Exercise brief → Using the data below, return all lines in which "were" appears.

(Excerpts from a dataset)
= = = = =

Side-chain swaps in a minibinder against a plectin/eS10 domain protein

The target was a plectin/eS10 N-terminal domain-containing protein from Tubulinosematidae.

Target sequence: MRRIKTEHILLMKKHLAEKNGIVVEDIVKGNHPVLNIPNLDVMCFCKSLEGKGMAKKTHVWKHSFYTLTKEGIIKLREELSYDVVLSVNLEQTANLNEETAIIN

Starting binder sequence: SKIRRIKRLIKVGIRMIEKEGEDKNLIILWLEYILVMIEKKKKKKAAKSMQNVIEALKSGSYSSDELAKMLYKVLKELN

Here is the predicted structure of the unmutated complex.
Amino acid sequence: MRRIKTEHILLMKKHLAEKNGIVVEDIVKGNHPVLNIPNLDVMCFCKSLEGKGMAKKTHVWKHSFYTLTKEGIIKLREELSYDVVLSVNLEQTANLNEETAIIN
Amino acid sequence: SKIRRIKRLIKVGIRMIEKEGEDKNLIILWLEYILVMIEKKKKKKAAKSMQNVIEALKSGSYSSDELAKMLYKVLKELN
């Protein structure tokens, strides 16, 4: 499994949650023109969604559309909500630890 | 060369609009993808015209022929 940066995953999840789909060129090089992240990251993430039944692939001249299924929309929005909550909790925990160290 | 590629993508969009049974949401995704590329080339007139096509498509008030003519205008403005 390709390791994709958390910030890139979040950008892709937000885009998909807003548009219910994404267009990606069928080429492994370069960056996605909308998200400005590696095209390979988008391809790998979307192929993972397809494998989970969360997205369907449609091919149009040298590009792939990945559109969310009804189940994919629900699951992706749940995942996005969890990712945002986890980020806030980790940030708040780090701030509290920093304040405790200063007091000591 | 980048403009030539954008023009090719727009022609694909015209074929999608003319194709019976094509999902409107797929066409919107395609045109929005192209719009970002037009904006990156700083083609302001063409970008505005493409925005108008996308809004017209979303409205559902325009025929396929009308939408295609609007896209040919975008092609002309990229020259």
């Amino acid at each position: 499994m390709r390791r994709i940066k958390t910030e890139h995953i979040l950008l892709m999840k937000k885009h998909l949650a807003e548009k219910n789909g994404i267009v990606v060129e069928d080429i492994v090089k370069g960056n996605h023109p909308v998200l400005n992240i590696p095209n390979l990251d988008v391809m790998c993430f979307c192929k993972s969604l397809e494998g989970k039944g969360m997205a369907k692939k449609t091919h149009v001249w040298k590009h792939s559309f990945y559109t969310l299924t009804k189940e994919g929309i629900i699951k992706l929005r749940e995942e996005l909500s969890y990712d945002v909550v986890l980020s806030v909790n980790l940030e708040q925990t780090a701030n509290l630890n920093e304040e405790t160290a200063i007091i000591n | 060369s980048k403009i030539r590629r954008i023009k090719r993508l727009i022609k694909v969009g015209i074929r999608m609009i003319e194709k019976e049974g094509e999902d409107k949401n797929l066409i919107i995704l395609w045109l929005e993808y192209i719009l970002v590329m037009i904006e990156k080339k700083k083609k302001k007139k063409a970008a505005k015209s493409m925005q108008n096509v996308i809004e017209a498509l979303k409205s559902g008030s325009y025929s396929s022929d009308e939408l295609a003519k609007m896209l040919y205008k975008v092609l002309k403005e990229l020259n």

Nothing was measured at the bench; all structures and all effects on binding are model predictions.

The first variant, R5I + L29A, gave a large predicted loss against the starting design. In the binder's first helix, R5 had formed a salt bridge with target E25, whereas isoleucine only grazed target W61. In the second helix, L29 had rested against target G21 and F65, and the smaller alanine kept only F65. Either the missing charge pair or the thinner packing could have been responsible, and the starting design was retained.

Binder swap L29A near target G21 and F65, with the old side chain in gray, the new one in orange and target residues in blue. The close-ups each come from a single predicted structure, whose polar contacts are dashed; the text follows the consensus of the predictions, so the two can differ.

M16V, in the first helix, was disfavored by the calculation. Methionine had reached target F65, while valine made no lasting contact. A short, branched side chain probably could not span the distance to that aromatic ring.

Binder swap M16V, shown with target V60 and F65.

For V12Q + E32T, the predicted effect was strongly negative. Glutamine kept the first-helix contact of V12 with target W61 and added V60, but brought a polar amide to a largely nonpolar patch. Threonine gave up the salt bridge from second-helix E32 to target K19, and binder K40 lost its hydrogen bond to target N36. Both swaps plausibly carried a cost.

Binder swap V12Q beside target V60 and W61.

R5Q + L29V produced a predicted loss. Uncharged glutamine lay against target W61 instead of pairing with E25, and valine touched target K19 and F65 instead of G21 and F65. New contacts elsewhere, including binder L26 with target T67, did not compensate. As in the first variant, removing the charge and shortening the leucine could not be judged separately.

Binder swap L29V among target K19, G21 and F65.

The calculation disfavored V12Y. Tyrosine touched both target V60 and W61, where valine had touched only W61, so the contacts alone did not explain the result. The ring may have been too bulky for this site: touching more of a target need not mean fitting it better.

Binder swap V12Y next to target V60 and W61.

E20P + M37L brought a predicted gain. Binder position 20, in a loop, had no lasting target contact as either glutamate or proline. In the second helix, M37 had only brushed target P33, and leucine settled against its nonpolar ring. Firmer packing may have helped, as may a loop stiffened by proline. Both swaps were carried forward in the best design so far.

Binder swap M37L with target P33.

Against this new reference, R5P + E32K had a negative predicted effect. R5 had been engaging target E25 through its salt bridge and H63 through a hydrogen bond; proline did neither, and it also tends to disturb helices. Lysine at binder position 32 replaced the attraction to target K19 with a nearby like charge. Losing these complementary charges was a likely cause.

= = = = =

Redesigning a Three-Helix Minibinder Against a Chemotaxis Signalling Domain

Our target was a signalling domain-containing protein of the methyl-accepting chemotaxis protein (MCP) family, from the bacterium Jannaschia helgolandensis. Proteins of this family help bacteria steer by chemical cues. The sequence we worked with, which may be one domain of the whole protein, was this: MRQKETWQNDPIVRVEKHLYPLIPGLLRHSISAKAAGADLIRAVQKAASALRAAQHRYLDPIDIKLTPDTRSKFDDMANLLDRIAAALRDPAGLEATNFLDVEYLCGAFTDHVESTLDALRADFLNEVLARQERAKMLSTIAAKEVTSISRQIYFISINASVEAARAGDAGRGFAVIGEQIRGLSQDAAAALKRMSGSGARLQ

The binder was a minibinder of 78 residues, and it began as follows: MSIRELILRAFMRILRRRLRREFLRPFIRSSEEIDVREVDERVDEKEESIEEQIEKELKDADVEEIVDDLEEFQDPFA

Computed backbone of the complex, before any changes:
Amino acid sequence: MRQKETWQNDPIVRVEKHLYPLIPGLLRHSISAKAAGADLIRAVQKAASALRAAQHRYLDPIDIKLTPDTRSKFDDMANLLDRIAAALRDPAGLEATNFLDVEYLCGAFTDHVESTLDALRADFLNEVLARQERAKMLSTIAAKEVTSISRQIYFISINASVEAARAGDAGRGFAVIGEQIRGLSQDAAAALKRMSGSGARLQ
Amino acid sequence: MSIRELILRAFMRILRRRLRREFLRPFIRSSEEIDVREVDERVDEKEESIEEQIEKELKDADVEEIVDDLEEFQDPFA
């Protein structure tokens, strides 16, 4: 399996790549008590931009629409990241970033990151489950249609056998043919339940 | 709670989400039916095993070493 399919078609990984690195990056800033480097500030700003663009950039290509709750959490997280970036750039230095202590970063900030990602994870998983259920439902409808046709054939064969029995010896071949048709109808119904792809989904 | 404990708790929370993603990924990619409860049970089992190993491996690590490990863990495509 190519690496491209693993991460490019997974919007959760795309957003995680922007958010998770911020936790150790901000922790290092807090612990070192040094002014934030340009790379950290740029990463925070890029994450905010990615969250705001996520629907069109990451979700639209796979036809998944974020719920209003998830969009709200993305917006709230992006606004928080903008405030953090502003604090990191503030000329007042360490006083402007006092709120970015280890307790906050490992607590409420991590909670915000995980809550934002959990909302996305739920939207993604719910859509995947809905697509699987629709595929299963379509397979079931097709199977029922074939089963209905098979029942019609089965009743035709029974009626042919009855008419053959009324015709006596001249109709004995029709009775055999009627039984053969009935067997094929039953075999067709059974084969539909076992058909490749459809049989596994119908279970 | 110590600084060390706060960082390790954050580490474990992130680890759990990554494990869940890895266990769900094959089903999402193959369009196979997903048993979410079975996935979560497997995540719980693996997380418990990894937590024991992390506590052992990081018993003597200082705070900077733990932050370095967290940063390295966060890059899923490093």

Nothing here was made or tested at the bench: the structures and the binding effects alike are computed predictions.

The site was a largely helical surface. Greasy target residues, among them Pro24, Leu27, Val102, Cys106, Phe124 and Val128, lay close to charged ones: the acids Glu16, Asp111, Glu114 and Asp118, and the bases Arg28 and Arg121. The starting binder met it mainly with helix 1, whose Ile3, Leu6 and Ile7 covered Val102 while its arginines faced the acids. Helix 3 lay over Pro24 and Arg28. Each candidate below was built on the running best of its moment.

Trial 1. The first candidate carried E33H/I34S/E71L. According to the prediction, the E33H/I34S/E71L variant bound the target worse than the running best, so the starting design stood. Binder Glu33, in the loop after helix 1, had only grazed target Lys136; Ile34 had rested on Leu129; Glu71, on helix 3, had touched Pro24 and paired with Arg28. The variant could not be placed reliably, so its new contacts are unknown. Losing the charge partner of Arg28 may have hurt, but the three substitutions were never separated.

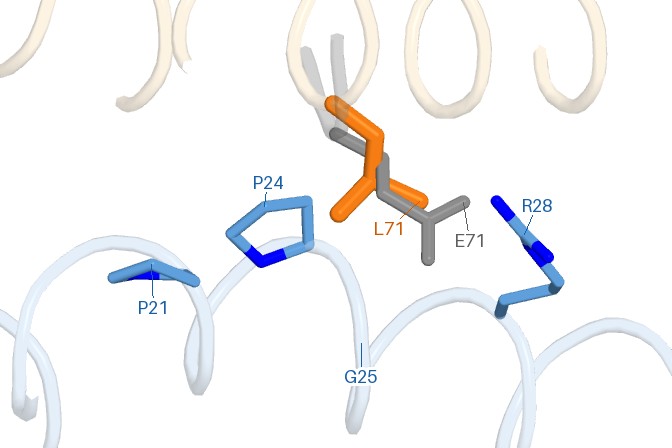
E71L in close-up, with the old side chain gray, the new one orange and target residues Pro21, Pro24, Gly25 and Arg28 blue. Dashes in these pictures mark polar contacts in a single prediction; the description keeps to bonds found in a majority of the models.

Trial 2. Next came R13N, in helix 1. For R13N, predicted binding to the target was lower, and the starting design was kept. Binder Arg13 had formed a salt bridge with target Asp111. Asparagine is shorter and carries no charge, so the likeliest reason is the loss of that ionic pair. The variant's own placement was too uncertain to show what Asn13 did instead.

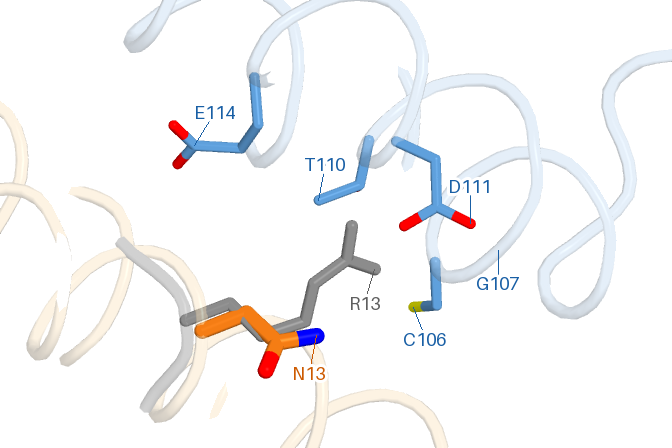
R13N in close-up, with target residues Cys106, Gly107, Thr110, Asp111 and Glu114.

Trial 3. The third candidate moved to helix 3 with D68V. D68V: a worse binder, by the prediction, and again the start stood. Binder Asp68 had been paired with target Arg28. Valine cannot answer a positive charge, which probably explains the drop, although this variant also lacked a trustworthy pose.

= = = = =

Answer below →
E20P + M37L brought a predicted gain. Binder position 20, in a loop, had no lasting target contact as either glutamate or proline. In the second helix, M37 had only brushed target P33, and leucine settled against its nonpolar ring. Firmer packing may have helped, as may a loop stiffened by proline. Both swaps were carried forward in the best design so far.
Trial 1. The first candidate carried E33H/I34S/E71L. According to the prediction, the E33H/I34S/E71L variant bound the target worse than the running best, so the starting design stood. Binder Glu33, in the loop after helix 1, had only grazed target Lys136; Ile34 had rested on Leu129; Glu71, on helix 3, had touched Pro24 and paired with Arg28. The variant could not be placed reliably, so its new contacts are unknown. Losing the charge partner of Arg28 may have hurt, but the three substitutions were never separated.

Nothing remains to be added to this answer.